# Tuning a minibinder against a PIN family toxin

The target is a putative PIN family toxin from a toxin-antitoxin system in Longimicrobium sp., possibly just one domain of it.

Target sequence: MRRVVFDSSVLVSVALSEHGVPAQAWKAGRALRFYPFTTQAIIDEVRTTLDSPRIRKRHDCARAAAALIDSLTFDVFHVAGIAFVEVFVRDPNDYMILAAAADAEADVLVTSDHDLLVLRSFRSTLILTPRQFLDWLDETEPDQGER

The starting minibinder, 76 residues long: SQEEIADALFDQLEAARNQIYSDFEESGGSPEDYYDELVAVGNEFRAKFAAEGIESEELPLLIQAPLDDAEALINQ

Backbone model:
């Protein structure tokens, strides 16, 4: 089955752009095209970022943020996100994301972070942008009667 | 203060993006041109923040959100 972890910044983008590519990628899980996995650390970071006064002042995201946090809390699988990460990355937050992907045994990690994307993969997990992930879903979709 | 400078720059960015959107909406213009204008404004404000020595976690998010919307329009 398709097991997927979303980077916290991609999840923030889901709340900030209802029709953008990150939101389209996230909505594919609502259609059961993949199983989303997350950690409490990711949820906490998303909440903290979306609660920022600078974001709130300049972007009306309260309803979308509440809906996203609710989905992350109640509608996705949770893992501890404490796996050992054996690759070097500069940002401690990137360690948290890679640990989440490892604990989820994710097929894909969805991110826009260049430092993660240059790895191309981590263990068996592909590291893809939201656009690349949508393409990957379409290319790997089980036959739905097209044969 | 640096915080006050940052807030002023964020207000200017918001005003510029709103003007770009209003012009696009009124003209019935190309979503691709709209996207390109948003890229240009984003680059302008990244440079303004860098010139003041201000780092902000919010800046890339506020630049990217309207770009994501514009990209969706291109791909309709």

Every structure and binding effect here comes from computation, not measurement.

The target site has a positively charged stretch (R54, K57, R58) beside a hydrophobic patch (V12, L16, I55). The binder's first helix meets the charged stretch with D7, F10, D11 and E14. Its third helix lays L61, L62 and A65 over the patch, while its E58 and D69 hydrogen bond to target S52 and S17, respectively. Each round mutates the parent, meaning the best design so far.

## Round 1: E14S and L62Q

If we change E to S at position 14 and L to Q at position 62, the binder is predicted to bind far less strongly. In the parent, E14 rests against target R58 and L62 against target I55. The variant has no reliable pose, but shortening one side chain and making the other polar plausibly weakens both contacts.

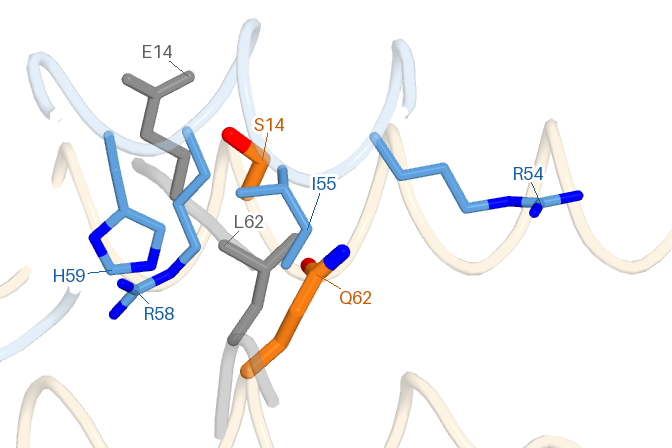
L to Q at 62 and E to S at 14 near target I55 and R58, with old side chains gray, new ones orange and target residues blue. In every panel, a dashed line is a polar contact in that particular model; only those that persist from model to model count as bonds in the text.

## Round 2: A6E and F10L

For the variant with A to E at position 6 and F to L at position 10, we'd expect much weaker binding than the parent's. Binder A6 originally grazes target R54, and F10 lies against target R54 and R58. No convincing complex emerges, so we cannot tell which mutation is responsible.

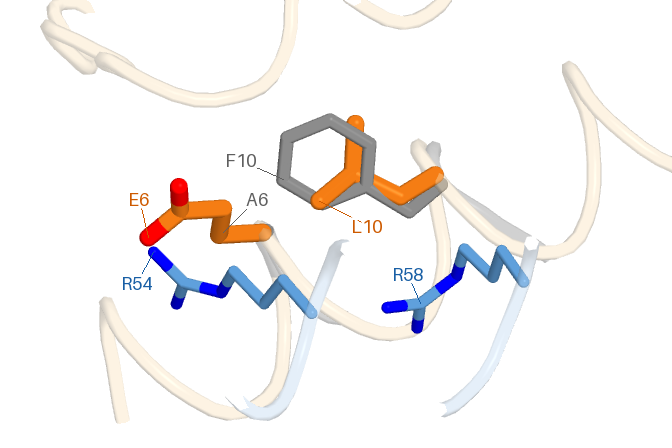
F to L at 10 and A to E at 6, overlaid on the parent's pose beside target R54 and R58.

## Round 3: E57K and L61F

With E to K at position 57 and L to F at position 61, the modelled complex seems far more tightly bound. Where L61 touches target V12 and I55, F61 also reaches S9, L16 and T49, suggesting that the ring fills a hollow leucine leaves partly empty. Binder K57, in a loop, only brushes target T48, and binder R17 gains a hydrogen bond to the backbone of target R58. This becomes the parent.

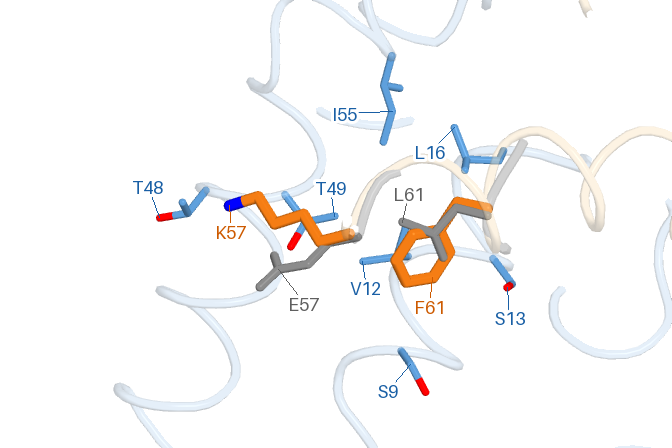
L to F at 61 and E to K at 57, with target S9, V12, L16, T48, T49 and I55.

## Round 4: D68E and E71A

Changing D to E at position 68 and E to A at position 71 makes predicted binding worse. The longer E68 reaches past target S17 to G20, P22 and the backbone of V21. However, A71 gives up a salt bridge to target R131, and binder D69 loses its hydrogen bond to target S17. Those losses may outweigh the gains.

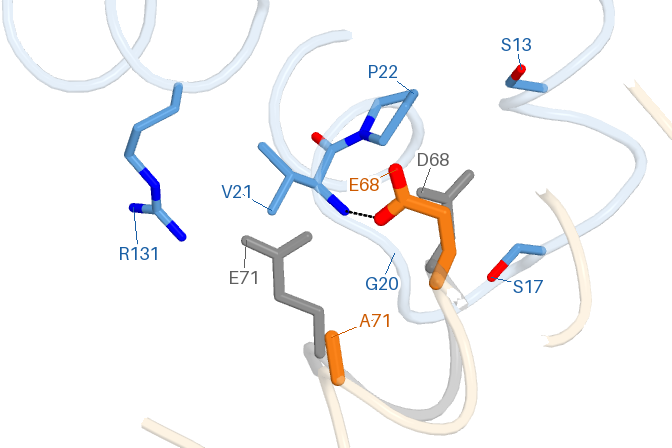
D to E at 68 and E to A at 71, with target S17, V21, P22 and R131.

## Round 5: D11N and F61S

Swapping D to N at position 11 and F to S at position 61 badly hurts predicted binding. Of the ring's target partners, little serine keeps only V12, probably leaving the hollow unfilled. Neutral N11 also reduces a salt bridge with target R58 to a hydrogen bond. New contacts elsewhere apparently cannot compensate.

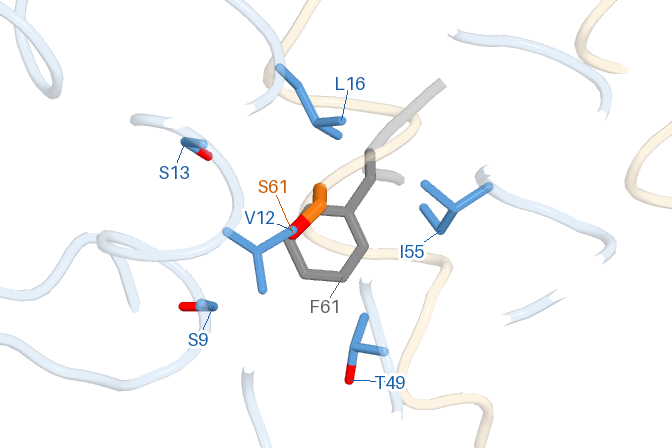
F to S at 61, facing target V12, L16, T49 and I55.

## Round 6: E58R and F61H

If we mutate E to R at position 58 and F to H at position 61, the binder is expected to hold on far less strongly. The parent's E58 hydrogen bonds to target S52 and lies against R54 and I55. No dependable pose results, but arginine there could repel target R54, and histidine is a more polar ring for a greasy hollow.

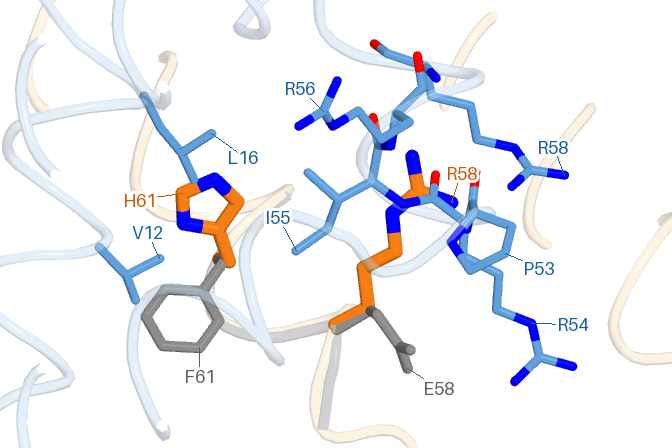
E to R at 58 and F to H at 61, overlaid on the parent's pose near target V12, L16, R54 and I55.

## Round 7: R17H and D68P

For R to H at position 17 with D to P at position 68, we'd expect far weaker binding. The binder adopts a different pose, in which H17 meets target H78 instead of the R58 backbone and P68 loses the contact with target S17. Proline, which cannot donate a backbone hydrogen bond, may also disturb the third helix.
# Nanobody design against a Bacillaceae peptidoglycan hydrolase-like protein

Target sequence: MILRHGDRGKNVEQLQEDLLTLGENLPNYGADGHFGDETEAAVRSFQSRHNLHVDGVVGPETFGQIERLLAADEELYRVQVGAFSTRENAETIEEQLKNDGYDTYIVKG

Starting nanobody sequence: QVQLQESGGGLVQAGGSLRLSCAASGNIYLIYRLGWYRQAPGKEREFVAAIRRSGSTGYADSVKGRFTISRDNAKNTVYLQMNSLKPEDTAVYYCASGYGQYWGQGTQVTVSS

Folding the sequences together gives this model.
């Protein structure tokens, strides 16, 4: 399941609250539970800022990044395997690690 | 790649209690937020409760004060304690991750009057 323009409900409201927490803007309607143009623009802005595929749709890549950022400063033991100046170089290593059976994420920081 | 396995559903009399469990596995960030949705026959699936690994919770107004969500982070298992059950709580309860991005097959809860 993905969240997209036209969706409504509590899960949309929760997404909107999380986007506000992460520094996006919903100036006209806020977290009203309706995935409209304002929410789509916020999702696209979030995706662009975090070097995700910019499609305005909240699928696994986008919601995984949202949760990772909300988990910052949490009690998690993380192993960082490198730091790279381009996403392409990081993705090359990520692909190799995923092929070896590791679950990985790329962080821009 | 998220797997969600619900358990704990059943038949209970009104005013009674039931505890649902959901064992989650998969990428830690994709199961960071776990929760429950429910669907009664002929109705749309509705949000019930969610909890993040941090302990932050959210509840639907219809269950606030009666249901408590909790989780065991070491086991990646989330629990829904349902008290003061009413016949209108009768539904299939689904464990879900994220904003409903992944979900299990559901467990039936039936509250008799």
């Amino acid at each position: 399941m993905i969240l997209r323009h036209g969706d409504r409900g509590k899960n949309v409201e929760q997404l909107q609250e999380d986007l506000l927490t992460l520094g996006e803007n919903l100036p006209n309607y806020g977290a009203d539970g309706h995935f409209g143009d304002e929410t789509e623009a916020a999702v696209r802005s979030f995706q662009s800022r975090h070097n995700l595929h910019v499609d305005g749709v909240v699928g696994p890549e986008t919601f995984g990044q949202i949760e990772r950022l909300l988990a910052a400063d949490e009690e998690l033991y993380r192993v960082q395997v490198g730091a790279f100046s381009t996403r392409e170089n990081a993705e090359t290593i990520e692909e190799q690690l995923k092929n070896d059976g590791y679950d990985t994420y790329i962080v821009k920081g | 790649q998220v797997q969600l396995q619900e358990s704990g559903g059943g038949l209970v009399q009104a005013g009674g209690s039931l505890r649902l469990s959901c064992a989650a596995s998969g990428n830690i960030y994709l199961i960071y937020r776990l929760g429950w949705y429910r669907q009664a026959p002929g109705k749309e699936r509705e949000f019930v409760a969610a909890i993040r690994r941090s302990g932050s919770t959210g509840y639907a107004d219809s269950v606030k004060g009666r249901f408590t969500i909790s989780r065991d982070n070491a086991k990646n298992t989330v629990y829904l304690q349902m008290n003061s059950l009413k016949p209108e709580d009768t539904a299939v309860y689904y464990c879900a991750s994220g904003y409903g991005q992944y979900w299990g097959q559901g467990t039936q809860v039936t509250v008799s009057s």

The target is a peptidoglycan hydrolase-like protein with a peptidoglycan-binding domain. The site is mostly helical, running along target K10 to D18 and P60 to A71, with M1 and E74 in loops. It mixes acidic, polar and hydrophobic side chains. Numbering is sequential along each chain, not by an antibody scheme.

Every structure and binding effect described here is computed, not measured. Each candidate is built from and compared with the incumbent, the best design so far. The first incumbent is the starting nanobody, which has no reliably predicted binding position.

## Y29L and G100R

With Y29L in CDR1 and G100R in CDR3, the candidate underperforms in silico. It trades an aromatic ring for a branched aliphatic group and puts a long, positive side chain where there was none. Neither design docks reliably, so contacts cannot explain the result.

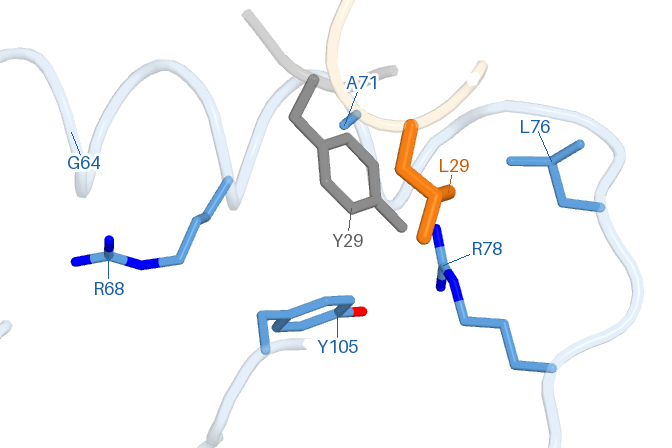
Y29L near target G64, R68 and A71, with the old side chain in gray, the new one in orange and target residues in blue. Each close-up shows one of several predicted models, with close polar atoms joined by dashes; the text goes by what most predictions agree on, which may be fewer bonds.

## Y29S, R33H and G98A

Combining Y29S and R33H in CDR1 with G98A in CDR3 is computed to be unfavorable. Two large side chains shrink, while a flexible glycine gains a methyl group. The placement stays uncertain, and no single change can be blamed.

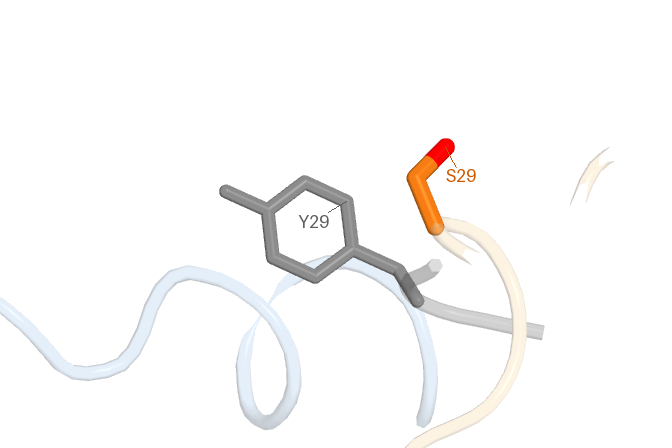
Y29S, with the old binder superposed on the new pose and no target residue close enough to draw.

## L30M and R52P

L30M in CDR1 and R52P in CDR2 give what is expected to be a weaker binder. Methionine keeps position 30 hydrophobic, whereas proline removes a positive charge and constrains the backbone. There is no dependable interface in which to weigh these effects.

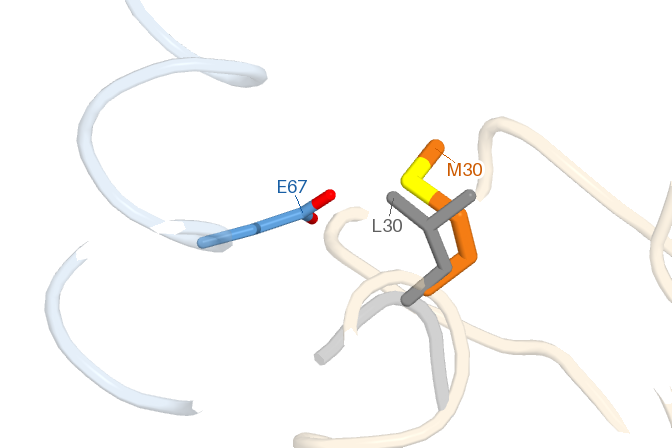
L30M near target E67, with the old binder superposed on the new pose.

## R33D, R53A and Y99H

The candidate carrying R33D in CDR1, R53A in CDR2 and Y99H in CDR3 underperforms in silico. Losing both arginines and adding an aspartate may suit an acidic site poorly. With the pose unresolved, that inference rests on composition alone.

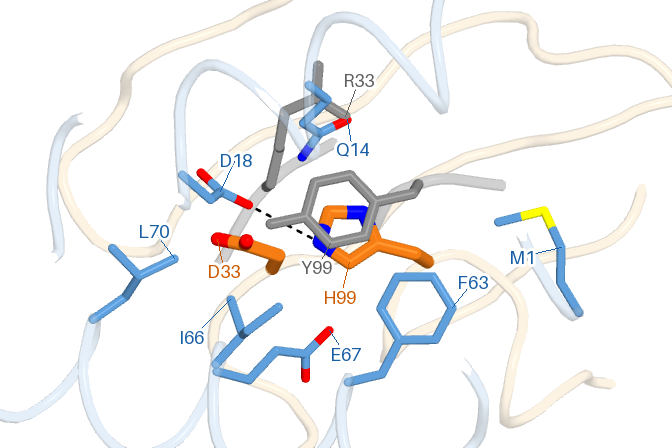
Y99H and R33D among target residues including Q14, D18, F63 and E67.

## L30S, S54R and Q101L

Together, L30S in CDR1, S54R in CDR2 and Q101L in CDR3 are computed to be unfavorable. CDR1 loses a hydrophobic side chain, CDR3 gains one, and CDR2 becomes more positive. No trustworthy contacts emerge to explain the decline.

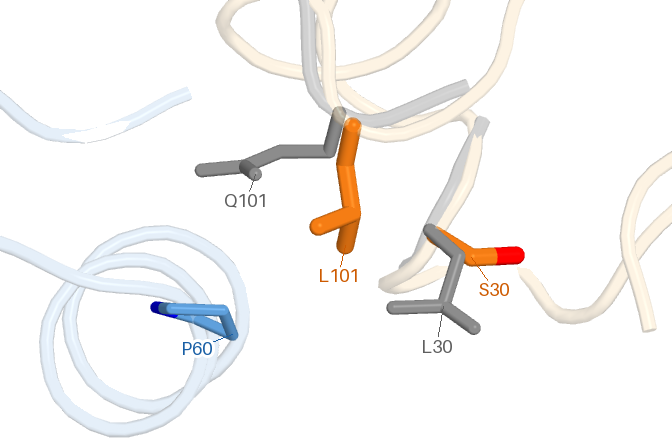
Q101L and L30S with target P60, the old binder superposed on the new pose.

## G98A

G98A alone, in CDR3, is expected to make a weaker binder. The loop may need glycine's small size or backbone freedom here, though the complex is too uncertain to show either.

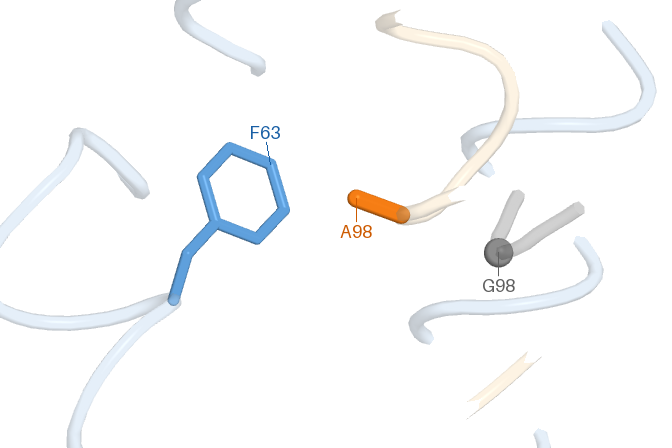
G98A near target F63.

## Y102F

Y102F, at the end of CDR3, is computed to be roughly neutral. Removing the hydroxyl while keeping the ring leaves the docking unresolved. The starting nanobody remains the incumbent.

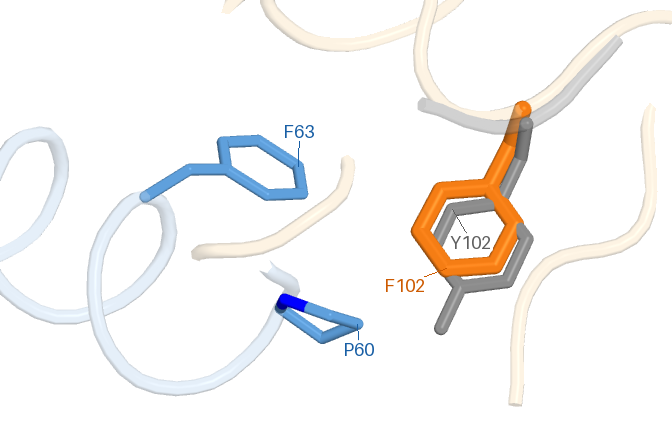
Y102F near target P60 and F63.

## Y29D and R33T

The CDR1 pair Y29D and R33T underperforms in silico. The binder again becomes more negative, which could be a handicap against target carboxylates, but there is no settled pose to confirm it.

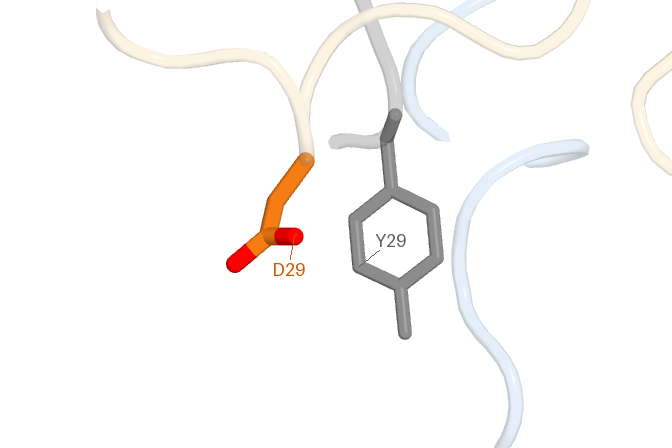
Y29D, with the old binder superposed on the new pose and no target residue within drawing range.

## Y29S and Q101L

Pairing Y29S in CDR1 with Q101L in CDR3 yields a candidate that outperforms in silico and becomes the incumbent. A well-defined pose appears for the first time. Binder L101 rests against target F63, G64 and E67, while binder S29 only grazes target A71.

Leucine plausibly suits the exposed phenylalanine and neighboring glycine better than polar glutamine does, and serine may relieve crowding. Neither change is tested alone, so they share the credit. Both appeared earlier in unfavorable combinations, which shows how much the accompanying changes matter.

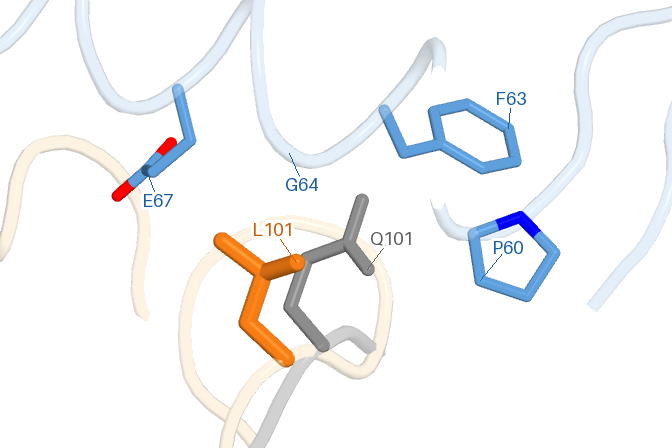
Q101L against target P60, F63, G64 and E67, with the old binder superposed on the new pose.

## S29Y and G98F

==================================================

- _PROBLEM REQUIREMENTS_
Please go through the data above and copy every line that has the word "beside".

- _EXERCISE SOLUTION_
The target site has a positively charged stretch (R54, K57, R58) beside a hydrophobic patch (V12, L16, I55). The binder's first helix meets the charged stretch with D7, F10, D11 and E14. Its third helix lays L61, L62 and A65 over the patch, while its E58 and D69 hydrogen bond to target S52 and S17, respectively. Each round mutates the parent, meaning the best design so far.
F to L at 10 and A to E at 6, overlaid on the parent's pose beside target R54 and R58.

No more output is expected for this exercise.